• **Task to carry out**: Filter the entries for the string "sequence". Copy each line that has it.

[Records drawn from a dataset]
= Beginning of Section =
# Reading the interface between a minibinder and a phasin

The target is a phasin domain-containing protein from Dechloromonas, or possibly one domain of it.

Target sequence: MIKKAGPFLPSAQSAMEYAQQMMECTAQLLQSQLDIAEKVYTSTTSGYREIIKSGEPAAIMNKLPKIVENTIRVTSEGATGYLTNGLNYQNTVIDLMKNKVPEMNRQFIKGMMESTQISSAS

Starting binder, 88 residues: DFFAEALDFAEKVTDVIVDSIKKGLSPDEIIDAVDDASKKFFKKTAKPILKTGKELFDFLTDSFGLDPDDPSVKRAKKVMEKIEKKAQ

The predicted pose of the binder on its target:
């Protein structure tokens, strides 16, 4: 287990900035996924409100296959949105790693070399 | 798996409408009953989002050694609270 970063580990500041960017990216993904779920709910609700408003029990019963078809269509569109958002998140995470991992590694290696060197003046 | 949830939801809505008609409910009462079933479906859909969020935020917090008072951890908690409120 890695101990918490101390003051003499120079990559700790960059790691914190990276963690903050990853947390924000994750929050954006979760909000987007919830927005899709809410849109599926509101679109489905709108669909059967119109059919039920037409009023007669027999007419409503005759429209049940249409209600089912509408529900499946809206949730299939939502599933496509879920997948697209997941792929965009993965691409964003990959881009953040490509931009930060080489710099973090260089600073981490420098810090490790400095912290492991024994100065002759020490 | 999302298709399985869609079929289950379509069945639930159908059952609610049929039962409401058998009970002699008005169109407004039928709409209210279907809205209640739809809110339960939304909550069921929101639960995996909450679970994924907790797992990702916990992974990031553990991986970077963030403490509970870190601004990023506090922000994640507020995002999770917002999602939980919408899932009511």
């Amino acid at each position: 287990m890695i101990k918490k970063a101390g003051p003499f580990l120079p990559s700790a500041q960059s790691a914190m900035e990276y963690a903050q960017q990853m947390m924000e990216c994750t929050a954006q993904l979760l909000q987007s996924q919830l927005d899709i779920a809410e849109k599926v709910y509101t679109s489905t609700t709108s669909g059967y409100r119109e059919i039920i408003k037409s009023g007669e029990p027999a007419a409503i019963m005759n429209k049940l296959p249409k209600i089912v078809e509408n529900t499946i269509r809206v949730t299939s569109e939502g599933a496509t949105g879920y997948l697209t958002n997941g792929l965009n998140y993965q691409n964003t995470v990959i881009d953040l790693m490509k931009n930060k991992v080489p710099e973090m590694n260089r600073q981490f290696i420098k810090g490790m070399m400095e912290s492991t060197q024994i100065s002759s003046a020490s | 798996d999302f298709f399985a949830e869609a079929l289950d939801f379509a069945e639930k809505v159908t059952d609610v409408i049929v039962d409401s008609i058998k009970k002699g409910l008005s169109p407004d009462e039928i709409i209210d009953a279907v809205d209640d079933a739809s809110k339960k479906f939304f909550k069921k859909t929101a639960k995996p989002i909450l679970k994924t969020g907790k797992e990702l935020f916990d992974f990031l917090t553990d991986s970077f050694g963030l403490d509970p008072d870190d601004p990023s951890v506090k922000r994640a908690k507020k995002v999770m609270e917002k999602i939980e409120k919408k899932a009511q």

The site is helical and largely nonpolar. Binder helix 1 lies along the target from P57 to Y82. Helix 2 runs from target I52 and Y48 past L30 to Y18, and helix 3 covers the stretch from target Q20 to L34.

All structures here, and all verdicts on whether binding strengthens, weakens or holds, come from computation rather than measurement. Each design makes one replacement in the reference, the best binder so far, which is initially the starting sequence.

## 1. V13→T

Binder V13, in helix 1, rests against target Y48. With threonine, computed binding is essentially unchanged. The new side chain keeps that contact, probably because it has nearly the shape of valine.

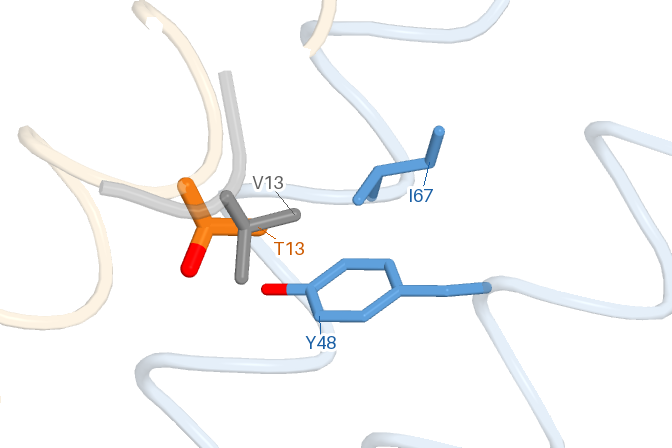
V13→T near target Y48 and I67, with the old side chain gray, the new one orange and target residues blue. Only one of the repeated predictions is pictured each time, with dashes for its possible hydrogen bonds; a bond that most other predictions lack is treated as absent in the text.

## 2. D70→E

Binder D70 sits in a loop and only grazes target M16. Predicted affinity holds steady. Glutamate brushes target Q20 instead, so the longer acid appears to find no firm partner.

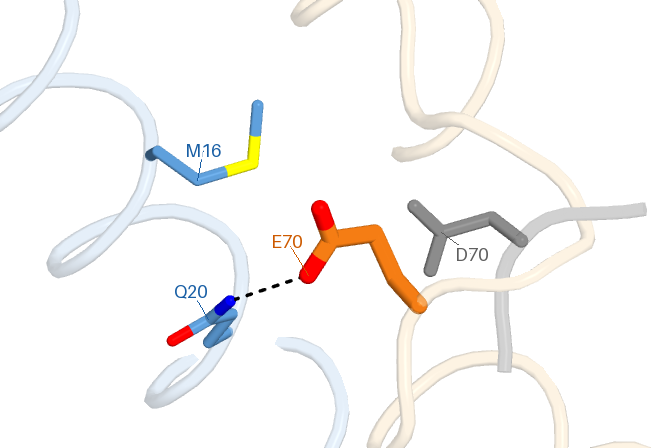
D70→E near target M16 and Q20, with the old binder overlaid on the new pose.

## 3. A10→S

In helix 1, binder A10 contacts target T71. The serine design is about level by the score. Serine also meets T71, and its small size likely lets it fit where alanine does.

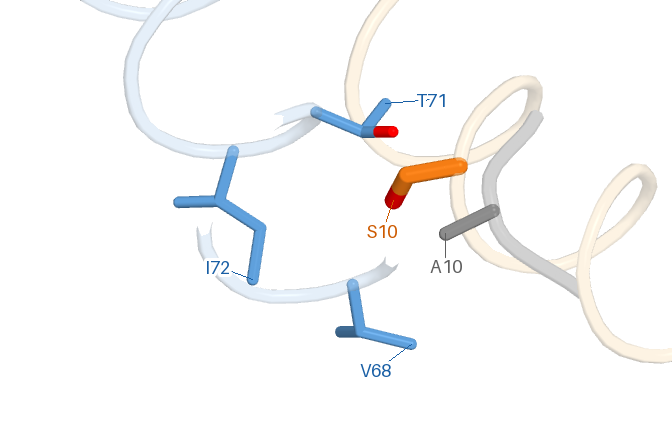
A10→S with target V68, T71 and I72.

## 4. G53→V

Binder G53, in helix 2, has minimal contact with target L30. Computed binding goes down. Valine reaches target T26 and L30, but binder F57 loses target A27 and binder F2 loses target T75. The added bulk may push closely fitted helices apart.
= End of Section =
• **Task response**:
Target sequence: MIKKAGPFLPSAQSAMEYAQQMMECTAQLLQSQLDIAEKVYTSTTSGYREIIKSGEPAAIMNKLPKIVENTIRVTSEGATGYLTNGLNYQNTVIDLMKNKVPEMNRQFIKGMMESTQISSAS
All structures here, and all verdicts on whether binding strengthens, weakens or holds, come from computation rather than measurement. Each design makes one replacement in the reference, the best binder so far, which is initially the starting sequence.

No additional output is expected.